**Activity**
Show, from the records below, all lines that contain the word "affinity".

**Provided data**

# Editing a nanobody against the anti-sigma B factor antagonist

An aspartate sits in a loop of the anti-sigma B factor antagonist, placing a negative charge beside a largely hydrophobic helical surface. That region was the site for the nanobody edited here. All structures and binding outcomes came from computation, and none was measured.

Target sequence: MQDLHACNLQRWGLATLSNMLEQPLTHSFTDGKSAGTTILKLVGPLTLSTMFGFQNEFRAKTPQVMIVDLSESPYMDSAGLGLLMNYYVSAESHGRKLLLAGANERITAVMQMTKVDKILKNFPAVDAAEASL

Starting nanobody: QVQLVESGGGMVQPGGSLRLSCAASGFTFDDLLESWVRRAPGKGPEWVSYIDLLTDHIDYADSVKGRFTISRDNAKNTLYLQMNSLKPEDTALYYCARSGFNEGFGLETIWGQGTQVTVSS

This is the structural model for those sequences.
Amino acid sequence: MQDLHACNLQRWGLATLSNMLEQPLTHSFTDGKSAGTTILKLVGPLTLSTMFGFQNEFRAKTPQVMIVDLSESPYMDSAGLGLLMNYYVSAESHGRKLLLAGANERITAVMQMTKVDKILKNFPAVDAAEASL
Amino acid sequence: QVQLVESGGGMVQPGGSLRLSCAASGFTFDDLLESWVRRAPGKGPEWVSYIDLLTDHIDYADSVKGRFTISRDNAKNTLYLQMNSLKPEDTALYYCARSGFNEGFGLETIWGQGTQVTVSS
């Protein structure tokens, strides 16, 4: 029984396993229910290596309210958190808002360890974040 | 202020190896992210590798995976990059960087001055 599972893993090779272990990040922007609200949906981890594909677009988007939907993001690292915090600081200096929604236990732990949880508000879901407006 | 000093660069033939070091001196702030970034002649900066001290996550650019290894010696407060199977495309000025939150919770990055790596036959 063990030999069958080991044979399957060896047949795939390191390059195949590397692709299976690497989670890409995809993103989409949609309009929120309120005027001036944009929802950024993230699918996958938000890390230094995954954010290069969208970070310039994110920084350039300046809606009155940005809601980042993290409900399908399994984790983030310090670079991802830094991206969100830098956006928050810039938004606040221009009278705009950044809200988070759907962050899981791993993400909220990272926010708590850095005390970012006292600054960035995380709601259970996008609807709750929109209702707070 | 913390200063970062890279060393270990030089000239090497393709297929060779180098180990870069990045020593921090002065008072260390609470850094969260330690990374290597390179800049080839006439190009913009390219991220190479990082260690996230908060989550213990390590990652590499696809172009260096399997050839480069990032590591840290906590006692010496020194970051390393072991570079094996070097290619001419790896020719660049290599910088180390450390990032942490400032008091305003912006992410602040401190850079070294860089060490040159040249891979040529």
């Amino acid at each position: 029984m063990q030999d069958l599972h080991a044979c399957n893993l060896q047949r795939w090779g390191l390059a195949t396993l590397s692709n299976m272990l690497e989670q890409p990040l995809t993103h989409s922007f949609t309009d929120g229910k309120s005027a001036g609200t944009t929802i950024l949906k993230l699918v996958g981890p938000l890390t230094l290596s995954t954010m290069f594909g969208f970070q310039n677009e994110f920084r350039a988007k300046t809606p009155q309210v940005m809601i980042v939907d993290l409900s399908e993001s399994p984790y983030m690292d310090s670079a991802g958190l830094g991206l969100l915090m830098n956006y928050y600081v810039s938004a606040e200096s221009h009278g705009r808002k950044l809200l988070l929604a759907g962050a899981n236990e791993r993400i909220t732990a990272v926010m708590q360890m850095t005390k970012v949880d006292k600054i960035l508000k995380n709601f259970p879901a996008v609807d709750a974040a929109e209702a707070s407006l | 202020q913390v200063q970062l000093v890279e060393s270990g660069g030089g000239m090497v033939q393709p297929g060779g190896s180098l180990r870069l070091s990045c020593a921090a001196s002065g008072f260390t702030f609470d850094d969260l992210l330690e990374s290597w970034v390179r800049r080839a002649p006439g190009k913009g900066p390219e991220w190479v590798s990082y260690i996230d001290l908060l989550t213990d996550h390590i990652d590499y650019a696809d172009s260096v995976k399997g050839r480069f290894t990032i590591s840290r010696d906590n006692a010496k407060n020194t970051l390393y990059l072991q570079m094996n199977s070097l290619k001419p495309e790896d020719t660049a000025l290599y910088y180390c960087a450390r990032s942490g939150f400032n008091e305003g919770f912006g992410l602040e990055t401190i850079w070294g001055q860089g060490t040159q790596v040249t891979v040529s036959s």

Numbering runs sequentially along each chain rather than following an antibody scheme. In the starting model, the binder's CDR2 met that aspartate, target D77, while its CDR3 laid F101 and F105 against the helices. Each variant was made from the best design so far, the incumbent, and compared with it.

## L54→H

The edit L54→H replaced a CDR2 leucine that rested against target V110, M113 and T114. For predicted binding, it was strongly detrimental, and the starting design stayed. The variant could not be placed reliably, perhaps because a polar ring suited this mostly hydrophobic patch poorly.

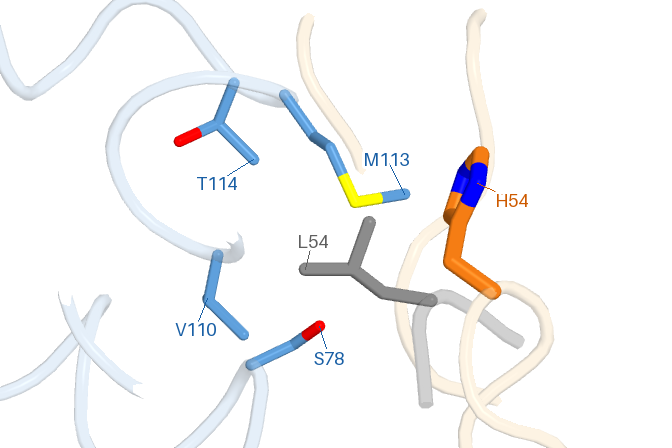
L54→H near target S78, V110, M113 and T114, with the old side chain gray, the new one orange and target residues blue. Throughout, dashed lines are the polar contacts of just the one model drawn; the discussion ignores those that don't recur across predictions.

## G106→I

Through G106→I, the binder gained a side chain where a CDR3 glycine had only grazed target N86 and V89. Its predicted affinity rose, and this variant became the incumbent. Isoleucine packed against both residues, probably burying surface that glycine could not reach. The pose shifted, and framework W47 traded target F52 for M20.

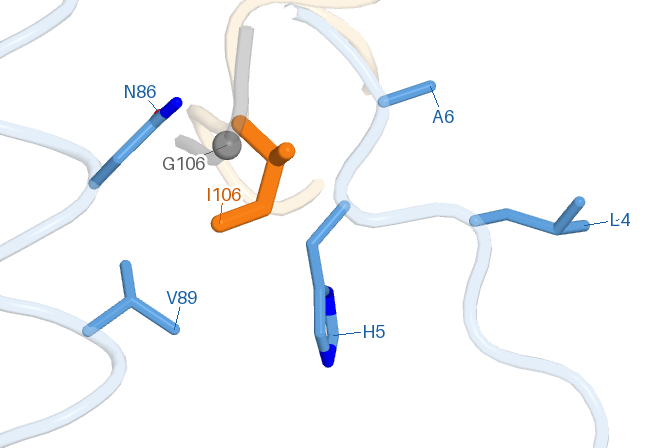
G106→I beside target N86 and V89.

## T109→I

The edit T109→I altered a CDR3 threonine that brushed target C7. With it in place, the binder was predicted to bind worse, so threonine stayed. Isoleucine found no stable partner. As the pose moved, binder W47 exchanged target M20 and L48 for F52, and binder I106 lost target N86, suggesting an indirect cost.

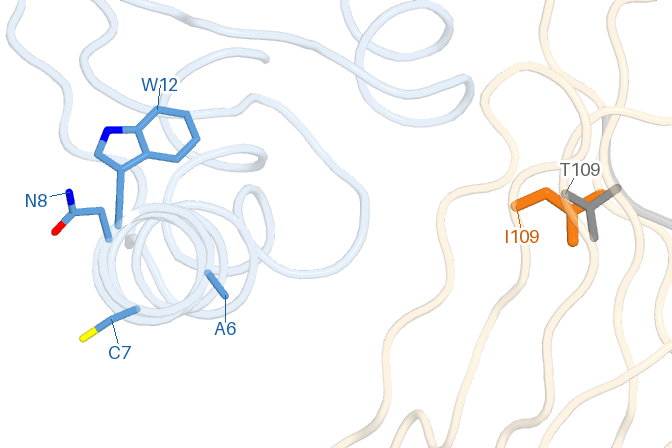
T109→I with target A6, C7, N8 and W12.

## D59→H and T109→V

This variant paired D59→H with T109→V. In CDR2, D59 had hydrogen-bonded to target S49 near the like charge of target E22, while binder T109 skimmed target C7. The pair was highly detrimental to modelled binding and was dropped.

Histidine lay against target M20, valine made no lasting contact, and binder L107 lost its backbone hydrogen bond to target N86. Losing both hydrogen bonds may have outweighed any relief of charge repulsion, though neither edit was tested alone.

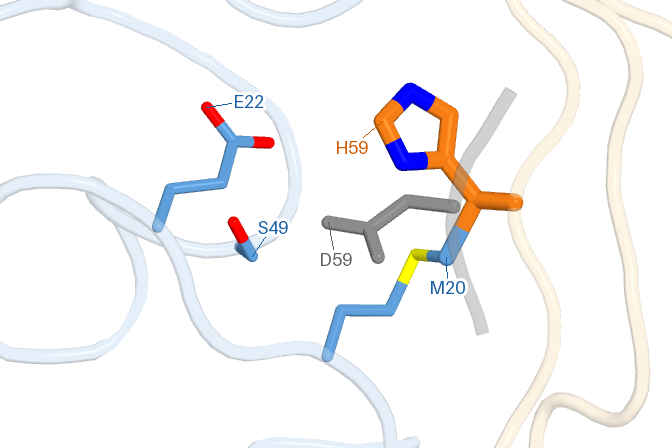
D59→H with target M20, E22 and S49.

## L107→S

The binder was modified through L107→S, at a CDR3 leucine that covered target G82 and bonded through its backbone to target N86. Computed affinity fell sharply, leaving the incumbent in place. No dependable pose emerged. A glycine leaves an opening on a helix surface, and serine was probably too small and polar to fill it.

**Result**
Through G106→I, the binder gained a side chain where a CDR3 glycine had only grazed target N86 and V89. Its predicted affinity rose, and this variant became the incumbent. Isoleucine packed against both residues, probably burying surface that glycine could not reach. The pose shifted, and framework W47 traded target F52 for M20.
The binder was modified through L107→S, at a CDR3 leucine that covered target G82 and bonded through its backbone to target N86. Computed affinity fell sharply, leaving the incumbent in place. No dependable pose emerged. A glycine leaves an opening on a helix surface, and serine was probably too small and polar to fill it.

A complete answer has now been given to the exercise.